→ Provided records
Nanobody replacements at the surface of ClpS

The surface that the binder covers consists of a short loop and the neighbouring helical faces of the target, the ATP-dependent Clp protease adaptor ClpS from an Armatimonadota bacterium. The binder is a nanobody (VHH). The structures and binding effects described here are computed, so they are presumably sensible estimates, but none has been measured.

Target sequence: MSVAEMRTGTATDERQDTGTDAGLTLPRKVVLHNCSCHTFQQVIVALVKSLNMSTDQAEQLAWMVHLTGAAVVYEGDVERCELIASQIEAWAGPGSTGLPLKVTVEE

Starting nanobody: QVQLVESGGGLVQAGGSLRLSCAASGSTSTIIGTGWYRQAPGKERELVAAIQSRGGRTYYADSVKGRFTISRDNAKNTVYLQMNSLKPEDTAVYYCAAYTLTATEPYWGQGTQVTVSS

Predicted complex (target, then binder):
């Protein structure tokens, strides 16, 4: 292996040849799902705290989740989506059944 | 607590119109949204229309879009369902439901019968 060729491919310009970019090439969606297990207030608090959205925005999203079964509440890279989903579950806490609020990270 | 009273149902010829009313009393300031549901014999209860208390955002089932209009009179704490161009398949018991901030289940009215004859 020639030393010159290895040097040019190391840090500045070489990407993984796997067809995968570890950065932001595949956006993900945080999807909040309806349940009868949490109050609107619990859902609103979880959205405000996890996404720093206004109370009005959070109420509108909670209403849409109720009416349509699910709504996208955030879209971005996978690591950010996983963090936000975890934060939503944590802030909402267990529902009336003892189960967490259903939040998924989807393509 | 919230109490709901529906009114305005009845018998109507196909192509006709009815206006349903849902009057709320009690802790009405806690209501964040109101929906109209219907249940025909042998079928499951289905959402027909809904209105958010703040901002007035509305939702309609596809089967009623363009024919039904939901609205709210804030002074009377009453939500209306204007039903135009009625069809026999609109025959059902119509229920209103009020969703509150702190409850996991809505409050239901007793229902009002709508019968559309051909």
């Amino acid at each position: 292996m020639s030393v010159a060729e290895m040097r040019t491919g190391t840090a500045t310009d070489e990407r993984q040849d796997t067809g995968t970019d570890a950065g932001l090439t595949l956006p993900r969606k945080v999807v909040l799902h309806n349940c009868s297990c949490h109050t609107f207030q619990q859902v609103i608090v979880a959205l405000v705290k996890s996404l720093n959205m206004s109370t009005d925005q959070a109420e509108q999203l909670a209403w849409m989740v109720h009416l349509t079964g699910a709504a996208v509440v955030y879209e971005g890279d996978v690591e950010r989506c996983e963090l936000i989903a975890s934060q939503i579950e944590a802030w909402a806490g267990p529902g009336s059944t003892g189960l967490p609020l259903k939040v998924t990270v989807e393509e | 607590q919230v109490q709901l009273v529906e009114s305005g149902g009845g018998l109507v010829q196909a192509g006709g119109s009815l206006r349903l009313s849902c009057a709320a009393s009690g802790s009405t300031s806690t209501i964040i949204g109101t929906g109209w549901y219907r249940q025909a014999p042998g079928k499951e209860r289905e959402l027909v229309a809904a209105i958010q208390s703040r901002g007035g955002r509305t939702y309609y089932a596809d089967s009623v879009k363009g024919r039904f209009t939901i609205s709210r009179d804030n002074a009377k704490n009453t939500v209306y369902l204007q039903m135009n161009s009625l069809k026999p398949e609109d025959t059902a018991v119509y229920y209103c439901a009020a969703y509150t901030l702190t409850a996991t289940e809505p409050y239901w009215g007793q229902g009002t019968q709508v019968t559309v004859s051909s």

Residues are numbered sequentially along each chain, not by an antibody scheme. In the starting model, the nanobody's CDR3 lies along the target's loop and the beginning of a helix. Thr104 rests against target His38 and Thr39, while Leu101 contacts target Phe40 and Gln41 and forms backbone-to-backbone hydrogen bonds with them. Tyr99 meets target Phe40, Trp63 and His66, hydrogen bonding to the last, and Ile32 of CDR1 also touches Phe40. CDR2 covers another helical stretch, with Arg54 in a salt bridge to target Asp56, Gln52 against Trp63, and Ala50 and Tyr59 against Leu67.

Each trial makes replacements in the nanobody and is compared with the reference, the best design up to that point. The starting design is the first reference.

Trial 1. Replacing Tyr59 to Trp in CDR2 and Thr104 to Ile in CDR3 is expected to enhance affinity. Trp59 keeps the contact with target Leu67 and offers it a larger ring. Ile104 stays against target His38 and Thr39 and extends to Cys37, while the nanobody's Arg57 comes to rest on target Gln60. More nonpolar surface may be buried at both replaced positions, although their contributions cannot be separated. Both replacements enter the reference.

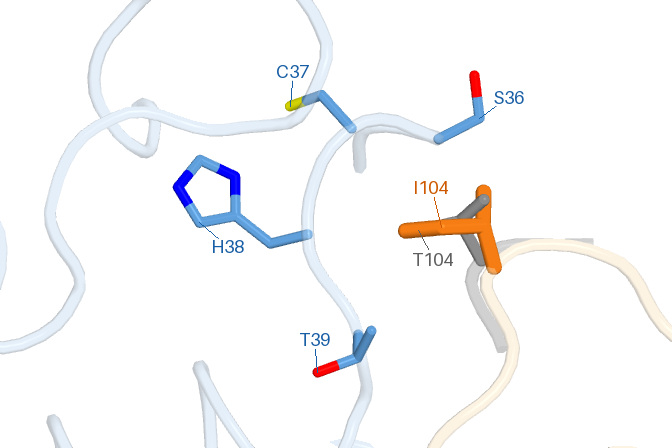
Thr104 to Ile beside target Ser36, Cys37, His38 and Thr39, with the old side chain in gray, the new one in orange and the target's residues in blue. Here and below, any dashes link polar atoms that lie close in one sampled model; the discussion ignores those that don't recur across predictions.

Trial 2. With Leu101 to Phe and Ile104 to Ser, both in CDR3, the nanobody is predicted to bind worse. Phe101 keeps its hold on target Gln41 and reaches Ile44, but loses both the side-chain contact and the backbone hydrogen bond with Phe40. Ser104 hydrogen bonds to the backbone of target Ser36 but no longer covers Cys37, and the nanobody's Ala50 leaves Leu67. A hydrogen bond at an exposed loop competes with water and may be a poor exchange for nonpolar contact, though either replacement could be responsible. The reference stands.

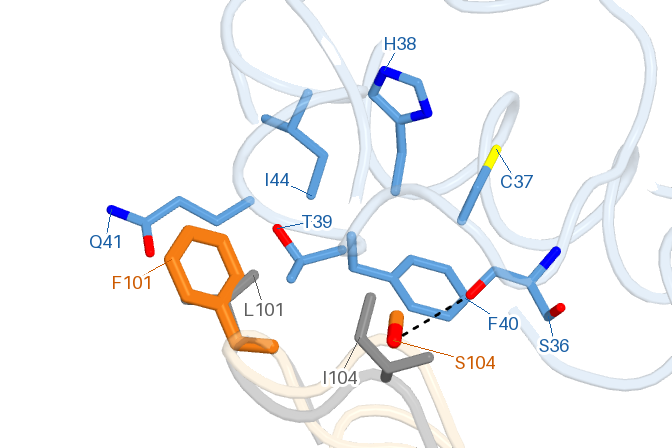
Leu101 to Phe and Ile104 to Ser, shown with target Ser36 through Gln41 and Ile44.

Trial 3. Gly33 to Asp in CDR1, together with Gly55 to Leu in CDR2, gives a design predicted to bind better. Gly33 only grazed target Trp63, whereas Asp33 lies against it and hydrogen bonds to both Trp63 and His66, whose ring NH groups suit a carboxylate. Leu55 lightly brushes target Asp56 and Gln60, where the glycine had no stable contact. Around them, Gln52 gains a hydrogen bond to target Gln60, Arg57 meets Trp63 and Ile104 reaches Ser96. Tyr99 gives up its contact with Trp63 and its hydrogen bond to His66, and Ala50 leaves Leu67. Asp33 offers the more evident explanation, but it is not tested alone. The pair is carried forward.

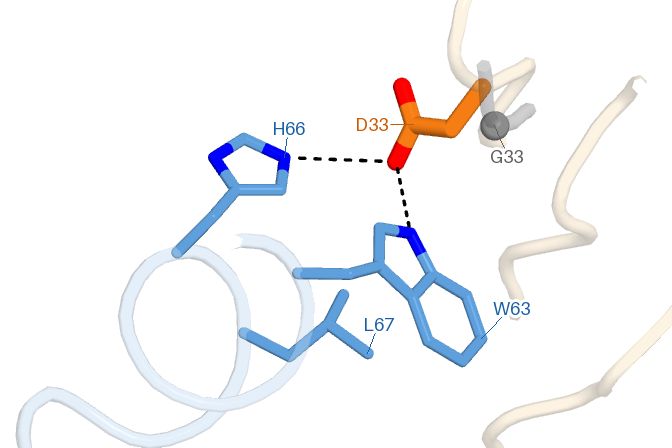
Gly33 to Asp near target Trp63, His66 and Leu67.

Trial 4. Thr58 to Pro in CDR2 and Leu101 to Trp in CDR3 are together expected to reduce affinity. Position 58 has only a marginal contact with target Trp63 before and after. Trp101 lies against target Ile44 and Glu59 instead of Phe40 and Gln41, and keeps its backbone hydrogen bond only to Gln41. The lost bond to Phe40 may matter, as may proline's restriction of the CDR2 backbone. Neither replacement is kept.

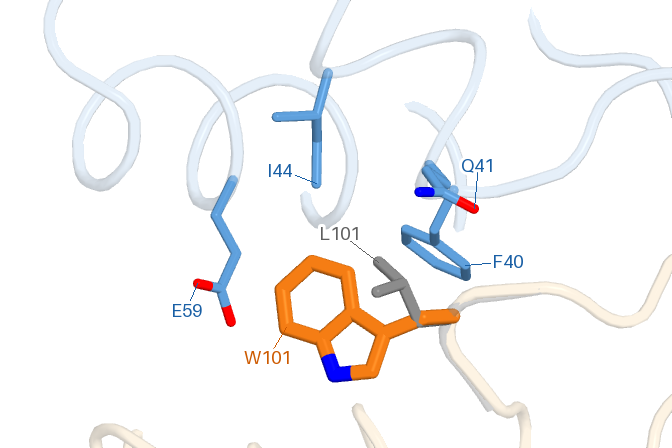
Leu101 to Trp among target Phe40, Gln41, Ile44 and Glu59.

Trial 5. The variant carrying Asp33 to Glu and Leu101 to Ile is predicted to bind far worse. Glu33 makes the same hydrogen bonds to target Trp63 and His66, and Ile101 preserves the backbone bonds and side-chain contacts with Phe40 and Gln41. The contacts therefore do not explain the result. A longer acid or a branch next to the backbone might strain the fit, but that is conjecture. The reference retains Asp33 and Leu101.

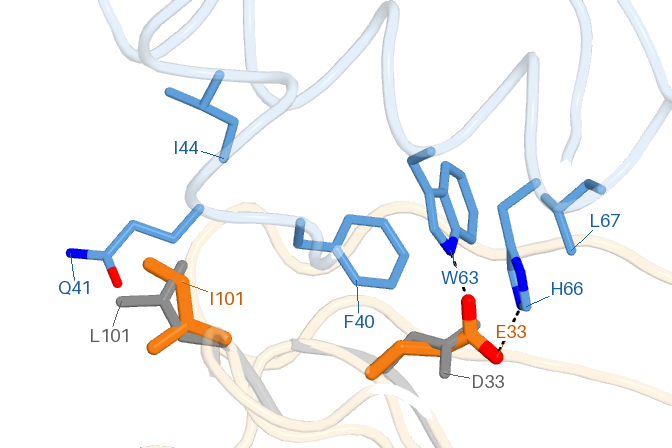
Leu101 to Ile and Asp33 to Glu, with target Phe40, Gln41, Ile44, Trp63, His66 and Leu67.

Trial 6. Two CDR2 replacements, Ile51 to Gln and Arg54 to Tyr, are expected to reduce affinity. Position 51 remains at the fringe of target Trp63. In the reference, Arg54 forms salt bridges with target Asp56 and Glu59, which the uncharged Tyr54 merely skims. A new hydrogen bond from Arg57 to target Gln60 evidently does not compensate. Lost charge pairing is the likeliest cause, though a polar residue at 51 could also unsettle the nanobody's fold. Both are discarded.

→ Task item
In the listing, return each line containing the string "ClpS".

→ Answer for the task
Nanobody replacements at the surface of ClpS
The surface that the binder covers consists of a short loop and the neighbouring helical faces of the target, the ATP-dependent Clp protease adaptor ClpS from an Armatimonadota bacterium. The binder is a nanobody (VHH). The structures and binding effects described here are computed, so they are presumably sensible estimates, but none has been measured.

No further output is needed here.